Suddenly this thought came into my head: What would happen if I were to take off my boots and fling them at the actors? Could I give my future life such settled purpose that the act would take its place, not among whims, but among forms of intensity?

The italicized sentence is the precise definition of the definitive act: To give one's future life such settled purpose that the act would be a form of intensity.

The Will to more life is normally hidden, leaving the conscious mind to carry on with its own affairs. The conscious mind is left in exile in the world of matter, left to make-itself-at-home as best it can by setting up its own conception of identiity and permanence. In most men, the conscious and the unconscious being hardly ever make contact; consequently, the conscious aim is to make himself as comfortable as possible with as little effort as possible. But there are other men, whom we have called Outsiders, whose conscious and unconscious being keep in closer contact, and the conscious mind is forever aware of the urge to care about 'more abundant life', and care less about comfort and stability and the rest of the notions that are so dear to the bourgeois. I have tried to show in the course of this book, how the Outsider's one need is to discover how to lend a hand to the forces inside him, to help them in their struggle. And obviously, if he is only vaguely aware of these interior forces, the sensible thing is to become more aware of them and find out what they are aiming at. The Outsider usually begins by saying, 'I must have solitude to look inside myself'; hence the room on his own. Unfortunately, he also discovers that he often gets to know himself better under the stimulation of new experiences; and new experiences are out of the question when he is in a room on his own. A conflict is set up at the beginning of the 'new life', all of which is expressed so fully in Steppenwolf .

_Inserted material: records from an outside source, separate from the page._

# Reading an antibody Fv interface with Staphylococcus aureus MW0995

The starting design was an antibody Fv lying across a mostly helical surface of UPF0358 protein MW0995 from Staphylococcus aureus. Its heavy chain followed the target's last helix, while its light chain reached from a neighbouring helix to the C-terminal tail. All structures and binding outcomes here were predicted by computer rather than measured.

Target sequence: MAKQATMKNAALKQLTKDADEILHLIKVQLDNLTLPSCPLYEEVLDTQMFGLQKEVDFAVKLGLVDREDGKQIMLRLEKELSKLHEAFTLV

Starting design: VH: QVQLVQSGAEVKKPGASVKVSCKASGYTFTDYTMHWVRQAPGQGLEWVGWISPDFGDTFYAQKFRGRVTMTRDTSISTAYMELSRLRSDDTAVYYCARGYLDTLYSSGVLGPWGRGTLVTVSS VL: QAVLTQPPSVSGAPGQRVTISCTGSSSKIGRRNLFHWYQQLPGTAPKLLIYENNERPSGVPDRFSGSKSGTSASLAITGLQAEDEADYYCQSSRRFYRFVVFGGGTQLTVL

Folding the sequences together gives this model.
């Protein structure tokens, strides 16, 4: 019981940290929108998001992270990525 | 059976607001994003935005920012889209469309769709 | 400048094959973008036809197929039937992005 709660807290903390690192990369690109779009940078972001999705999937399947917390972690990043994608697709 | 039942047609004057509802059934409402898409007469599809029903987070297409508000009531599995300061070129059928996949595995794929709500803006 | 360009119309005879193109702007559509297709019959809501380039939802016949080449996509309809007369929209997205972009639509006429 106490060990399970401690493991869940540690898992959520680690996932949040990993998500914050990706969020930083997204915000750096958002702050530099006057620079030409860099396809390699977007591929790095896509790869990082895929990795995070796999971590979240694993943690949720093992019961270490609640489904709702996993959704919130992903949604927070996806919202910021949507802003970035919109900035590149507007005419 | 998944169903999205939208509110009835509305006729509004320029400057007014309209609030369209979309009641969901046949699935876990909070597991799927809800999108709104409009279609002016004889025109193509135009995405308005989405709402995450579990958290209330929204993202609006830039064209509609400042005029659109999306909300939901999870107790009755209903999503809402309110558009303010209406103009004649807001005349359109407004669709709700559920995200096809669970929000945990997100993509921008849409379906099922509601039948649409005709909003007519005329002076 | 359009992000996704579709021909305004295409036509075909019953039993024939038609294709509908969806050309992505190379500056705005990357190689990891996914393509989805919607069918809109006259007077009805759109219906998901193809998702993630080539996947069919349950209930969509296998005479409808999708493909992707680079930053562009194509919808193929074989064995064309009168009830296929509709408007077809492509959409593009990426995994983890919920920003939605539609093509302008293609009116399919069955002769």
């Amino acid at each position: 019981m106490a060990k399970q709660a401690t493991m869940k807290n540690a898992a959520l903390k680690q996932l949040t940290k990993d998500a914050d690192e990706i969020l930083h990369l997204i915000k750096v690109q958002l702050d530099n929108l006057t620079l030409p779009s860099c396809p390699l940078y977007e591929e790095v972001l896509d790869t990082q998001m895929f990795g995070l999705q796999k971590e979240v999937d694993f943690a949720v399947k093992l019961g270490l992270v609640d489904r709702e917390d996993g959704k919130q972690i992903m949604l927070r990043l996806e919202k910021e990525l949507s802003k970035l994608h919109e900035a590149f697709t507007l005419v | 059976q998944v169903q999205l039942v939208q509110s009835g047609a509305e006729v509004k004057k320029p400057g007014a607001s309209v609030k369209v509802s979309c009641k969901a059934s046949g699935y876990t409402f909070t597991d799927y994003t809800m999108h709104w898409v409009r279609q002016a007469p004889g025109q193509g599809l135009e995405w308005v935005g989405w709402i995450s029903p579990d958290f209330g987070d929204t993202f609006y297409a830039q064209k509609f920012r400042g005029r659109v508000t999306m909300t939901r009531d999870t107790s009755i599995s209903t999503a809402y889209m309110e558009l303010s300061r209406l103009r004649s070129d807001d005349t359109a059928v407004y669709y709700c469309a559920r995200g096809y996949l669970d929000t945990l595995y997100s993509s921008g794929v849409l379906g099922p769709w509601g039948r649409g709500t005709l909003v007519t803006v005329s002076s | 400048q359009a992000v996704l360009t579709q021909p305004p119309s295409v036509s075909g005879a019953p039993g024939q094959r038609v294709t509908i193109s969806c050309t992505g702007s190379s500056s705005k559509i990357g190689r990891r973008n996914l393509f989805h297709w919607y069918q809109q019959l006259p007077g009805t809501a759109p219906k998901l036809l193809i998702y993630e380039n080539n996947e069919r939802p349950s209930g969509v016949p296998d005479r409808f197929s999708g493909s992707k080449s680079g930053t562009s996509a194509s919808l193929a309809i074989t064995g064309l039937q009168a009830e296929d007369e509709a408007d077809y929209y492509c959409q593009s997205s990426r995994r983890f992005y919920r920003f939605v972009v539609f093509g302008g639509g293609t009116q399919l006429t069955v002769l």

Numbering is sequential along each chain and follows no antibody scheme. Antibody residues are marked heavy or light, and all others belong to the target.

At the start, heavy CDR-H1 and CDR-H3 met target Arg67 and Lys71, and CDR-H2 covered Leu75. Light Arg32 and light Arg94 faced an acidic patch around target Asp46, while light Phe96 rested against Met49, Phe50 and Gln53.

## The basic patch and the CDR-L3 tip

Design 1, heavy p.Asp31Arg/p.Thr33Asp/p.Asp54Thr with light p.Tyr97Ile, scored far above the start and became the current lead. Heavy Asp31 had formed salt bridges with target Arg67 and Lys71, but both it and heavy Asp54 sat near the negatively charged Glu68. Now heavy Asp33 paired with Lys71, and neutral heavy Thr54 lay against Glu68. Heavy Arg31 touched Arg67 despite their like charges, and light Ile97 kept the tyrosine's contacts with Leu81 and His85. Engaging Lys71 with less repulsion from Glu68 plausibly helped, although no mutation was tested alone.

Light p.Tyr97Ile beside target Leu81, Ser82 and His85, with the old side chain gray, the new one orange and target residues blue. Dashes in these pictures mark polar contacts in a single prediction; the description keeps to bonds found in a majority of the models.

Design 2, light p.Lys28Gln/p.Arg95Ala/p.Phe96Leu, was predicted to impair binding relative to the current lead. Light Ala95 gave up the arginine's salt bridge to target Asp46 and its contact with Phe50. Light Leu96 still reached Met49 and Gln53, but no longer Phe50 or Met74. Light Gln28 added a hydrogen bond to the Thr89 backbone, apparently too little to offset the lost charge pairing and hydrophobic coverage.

The Outsider would seem to be a basically religious man, or imaginative man, who refuses to develop those qualities of practical-mindedness and eye-to-business that seem to be the requisites for survival in our complex civilization. It must be emphasized that by 'religion' I am not trying to indicate any specific religious system. Religious categories, as I have tried to show, are such simple ideas as 'Original Sin', 'salvation', 'damnation', which come naturally to the Outsider's way of thinking. Moreover, both the Eastern and the Western ways of thinking tend to identify Original Sin with delusion. As to the way of escaping this delusion, there is no division of opinion: Go to extremes. That is the first necessity. The Buddha advocated a 'middle way', yet this was only after a preliminary course of extremes.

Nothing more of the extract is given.